• _DATASET EXTRACT_:
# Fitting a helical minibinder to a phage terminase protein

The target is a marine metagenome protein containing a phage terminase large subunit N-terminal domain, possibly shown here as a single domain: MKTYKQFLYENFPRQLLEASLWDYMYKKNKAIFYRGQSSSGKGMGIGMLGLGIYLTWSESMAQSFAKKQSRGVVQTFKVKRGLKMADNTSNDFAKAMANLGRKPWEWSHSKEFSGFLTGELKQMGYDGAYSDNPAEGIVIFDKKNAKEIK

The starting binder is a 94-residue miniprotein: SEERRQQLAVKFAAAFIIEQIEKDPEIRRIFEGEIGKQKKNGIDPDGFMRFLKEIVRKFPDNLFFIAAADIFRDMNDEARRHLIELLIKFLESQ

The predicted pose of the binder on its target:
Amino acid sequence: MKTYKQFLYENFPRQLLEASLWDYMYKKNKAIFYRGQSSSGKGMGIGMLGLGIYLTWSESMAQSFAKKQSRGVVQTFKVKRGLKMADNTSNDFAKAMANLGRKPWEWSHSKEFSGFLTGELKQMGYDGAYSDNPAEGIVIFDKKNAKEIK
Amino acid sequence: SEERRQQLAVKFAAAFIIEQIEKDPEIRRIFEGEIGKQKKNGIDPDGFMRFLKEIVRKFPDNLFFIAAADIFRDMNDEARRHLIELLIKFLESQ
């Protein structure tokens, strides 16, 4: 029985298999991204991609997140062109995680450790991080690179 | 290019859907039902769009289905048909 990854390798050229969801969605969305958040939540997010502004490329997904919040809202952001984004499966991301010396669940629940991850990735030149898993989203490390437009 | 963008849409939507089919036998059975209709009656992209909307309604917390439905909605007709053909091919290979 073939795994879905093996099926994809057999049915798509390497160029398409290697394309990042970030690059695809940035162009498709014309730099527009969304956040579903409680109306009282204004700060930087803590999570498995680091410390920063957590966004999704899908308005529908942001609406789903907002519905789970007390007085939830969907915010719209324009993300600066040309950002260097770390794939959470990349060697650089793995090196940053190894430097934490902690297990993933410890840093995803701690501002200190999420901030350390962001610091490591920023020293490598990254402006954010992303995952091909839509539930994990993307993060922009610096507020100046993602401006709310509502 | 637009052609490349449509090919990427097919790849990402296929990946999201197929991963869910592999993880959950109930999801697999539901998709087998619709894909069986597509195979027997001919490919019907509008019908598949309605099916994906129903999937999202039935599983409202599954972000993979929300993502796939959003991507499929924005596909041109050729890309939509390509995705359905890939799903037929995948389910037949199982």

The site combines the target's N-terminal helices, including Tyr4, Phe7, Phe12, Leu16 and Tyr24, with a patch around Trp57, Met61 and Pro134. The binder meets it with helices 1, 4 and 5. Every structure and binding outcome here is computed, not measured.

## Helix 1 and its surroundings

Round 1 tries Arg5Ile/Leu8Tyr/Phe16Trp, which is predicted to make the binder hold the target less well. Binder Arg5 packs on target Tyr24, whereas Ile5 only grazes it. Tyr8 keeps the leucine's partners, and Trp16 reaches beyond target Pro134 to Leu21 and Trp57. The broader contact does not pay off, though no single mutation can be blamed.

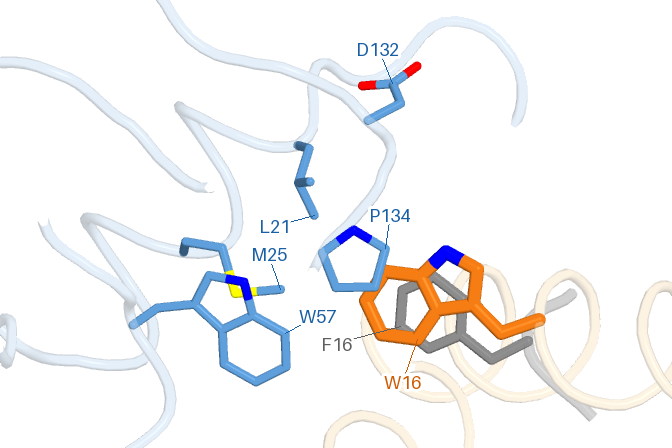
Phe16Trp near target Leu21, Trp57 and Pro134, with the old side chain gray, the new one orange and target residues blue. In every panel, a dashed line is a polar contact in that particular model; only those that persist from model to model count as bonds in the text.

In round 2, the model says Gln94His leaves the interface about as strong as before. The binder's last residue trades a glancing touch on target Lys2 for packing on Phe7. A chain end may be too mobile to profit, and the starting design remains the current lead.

• _PROBLEM TO WORK ON_:
The copy you write out must match the entries word for word, minus their pictures.

• _EXERCISE RESPONSE_:
# Fitting a helical minibinder to a phage terminase protein

The target is a marine metagenome protein containing a phage terminase large subunit N-terminal domain, possibly shown here as a single domain: MKTYKQFLYENFPRQLLEASLWDYMYKKNKAIFYRGQSSSGKGMGIGMLGLGIYLTWSESMAQSFAKKQSRGVVQTFKVKRGLKMADNTSNDFAKAMANLGRKPWEWSHSKEFSGFLTGELKQMGYDGAYSDNPAEGIVIFDKKNAKEIK

The starting binder is a 94-residue miniprotein: SEERRQQLAVKFAAAFIIEQIEKDPEIRRIFEGEIGKQKKNGIDPDGFMRFLKEIVRKFPDNLFFIAAADIFRDMNDEARRHLIELLIKFLESQ

The predicted pose of the binder on its target:
Amino acid sequence: MKTYKQFLYENFPRQLLEASLWDYMYKKNKAIFYRGQSSSGKGMGIGMLGLGIYLTWSESMAQSFAKKQSRGVVQTFKVKRGLKMADNTSNDFAKAMANLGRKPWEWSHSKEFSGFLTGELKQMGYDGAYSDNPAEGIVIFDKKNAKEIK
Amino acid sequence: SEERRQQLAVKFAAAFIIEQIEKDPEIRRIFEGEIGKQKKNGIDPDGFMRFLKEIVRKFPDNLFFIAAADIFRDMNDEARRHLIELLIKFLESQ
């Protein structure tokens, strides 16, 4: 029985298999991204991609997140062109995680450790991080690179 | 290019859907039902769009289905048909 990854390798050229969801969605969305958040939540997010502004490329997904919040809202952001984004499966991301010396669940629940991850990735030149898993989203490390437009 | 963008849409939507089919036998059975209709009656992209909307309604917390439905909605007709053909091919290979 073939795994879905093996099926994809057999049915798509390497160029398409290697394309990042970030690059695809940035162009498709014309730099527009969304956040579903409680109306009282204004700060930087803590999570498995680091410390920063957590966004999704899908308005529908942001609406789903907002519905789970007390007085939830969907915010719209324009993300600066040309950002260097770390794939959470990349060697650089793995090196940053190894430097934490902690297990993933410890840093995803701690501002200190999420901030350390962001610091490591920023020293490598990254402006954010992303995952091909839509539930994990993307993060922009610096507020100046993602401006709310509502 | 637009052609490349449509090919990427097919790849990402296929990946999201197929991963869910592999993880959950109930999801697999539901998709087998619709894909069986597509195979027997001919490919019907509008019908598949309605099916994906129903999937999202039935599983409202599954972000993979929300993502796939959003991507499929924005596909041109050729890309939509390509995705359905890939799903037929995948389910037949199982």

The site combines the target's N-terminal helices, including Tyr4, Phe7, Phe12, Leu16 and Tyr24, with a patch around Trp57, Met61 and Pro134. The binder meets it with helices 1, 4 and 5. Every structure and binding outcome here is computed, not measured.

## Helix 1 and its surroundings

Round 1 tries Arg5Ile/Leu8Tyr/Phe16Trp, which is predicted to make the binder hold the target less well. Binder Arg5 packs on target Tyr24, whereas Ile5 only grazes it. Tyr8 keeps the leucine's partners, and Trp16 reaches beyond target Pro134 to Leu21 and Trp57. The broader contact does not pay off, though no single mutation can be blamed.

Phe16Trp near target Leu21, Trp57 and Pro134, with the old side chain gray, the new one orange and target residues blue. In every panel, a dashed line is a polar contact in that particular model; only those that persist from model to model count as bonds in the text.

In round 2, the model says Gln94His leaves the interface about as strong as before. The binder's last residue trades a glancing touch on target Lys2 for packing on Phe7. A chain end may be too mobile to profit, and the starting design remains the current lead.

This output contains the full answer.